Aim of the task: Given the entries below, please return each one exactly.

Extracted data entries:
───

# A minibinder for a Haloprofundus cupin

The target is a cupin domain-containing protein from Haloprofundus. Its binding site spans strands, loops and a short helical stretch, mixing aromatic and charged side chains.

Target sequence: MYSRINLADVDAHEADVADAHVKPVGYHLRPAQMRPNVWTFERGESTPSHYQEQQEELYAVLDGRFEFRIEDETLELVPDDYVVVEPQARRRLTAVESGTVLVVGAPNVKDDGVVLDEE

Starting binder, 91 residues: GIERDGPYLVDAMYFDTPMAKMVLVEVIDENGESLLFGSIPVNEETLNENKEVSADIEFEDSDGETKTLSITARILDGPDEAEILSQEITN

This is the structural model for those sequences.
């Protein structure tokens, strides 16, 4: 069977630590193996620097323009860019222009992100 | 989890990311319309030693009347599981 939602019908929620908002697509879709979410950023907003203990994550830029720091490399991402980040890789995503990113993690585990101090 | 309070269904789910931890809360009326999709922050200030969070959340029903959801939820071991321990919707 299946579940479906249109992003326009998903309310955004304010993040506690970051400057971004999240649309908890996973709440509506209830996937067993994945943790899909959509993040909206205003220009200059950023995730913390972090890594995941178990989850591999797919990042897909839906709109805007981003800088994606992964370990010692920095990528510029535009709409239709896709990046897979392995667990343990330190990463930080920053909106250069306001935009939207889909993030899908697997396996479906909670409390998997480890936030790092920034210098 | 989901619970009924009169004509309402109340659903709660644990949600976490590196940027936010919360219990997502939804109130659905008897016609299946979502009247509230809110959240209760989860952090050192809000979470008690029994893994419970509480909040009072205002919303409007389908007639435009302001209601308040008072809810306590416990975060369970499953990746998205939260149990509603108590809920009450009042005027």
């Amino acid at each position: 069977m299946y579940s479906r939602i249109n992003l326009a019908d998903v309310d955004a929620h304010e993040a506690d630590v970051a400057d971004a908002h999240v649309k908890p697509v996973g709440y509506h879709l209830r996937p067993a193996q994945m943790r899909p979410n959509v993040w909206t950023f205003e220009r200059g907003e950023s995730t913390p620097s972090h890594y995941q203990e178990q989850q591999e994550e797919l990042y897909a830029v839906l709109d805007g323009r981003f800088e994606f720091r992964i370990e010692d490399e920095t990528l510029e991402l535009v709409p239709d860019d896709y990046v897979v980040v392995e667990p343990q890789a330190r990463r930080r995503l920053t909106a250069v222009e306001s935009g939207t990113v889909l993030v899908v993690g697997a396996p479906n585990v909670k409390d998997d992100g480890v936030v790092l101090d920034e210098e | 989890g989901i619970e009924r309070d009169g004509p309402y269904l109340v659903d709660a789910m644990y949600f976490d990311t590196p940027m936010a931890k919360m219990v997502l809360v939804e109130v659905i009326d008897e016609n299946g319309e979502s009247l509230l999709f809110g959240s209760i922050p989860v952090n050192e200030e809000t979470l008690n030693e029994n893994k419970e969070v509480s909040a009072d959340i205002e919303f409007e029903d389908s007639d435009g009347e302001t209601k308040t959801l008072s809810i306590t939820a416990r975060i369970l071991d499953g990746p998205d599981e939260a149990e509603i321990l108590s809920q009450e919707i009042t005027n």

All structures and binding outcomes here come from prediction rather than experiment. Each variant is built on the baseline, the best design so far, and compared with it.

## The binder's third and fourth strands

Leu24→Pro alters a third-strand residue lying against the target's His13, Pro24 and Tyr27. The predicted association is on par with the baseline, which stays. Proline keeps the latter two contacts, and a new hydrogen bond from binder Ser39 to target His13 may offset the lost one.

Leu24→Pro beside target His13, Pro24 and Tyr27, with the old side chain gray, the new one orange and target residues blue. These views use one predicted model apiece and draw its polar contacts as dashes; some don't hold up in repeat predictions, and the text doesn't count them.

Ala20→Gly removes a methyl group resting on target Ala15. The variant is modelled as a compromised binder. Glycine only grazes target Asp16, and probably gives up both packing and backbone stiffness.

───

Output of the exercise:
# A minibinder for a Haloprofundus cupin

The target is a cupin domain-containing protein from Haloprofundus. Its binding site spans strands, loops and a short helical stretch, mixing aromatic and charged side chains.

Target sequence: MYSRINLADVDAHEADVADAHVKPVGYHLRPAQMRPNVWTFERGESTPSHYQEQQEELYAVLDGRFEFRIEDETLELVPDDYVVVEPQARRRLTAVESGTVLVVGAPNVKDDGVVLDEE

Starting binder, 91 residues: GIERDGPYLVDAMYFDTPMAKMVLVEVIDENGESLLFGSIPVNEETLNENKEVSADIEFEDSDGETKTLSITARILDGPDEAEILSQEITN

This is the structural model for those sequences.
């Protein structure tokens, strides 16, 4: 069977630590193996620097323009860019222009992100 | 989890990311319309030693009347599981 939602019908929620908002697509879709979410950023907003203990994550830029720091490399991402980040890789995503990113993690585990101090 | 309070269904789910931890809360009326999709922050200030969070959340029903959801939820071991321990919707 299946579940479906249109992003326009998903309310955004304010993040506690970051400057971004999240649309908890996973709440509506209830996937067993994945943790899909959509993040909206205003220009200059950023995730913390972090890594995941178990989850591999797919990042897909839906709109805007981003800088994606992964370990010692920095990528510029535009709409239709896709990046897979392995667990343990330190990463930080920053909106250069306001935009939207889909993030899908697997396996479906909670409390998997480890936030790092920034210098 | 989901619970009924009169004509309402109340659903709660644990949600976490590196940027936010919360219990997502939804109130659905008897016609299946979502009247509230809110959240209760989860952090050192809000979470008690029994893994419970509480909040009072205002919303409007389908007639435009302001209601308040008072809810306590416990975060369970499953990746998205939260149990509603108590809920009450009042005027």
């Amino acid at each position: 069977m299946y579940s479906r939602i249109n992003l326009a019908d998903v309310d955004a929620h304010e993040a506690d630590v970051a400057d971004a908002h999240v649309k908890p697509v996973g709440y509506h879709l209830r996937p067993a193996q994945m943790r899909p979410n959509v993040w909206t950023f205003e220009r200059g907003e950023s995730t913390p620097s972090h890594y995941q203990e178990q989850q591999e994550e797919l990042y897909a830029v839906l709109d805007g323009r981003f800088e994606f720091r992964i370990e010692d490399e920095t990528l510029e991402l535009v709409p239709d860019d896709y990046v897979v980040v392995e667990p343990q890789a330190r990463r930080r995503l920053t909106a250069v222009e306001s935009g939207t990113v889909l993030v899908v993690g697997a396996p479906n585990v909670k409390d998997d992100g480890v936030v790092l101090d920034e210098e | 989890g989901i619970e009924r309070d009169g004509p309402y269904l109340v659903d709660a789910m644990y949600f976490d990311t590196p940027m936010a931890k919360m219990v997502l809360v939804e109130v659905i009326d008897e016609n299946g319309e979502s009247l509230l999709f809110g959240s209760i922050p989860v952090n050192e200030e809000t979470l008690n030693e029994n893994k419970e969070v509480s909040a009072d959340i205002e919303f409007e029903d389908s007639d435009g009347e302001t209601k308040t959801l008072s809810i306590t939820a416990r975060i369970l071991d499953g990746p998205d599981e939260a149990e509603i321990l108590s809920q009450e919707i009042t005027n």

All structures and binding outcomes here come from prediction rather than experiment. Each variant is built on the baseline, the best design so far, and compared with it.

## The binder's third and fourth strands

Leu24→Pro alters a third-strand residue lying against the target's His13, Pro24 and Tyr27. The predicted association is on par with the baseline, which stays. Proline keeps the latter two contacts, and a new hydrogen bond from binder Ser39 to target His13 may offset the lost one.

Leu24→Pro beside target His13, Pro24 and Tyr27, with the old side chain gray, the new one orange and target residues blue. These views use one predicted model apiece and draw its polar contacts as dashes; some don't hold up in repeat predictions, and the text doesn't count them.

Ala20→Gly removes a methyl group resting on target Ala15. The variant is modelled as a compromised binder. Glycine only grazes target Asp16, and probably gives up both packing and backbone stiffness.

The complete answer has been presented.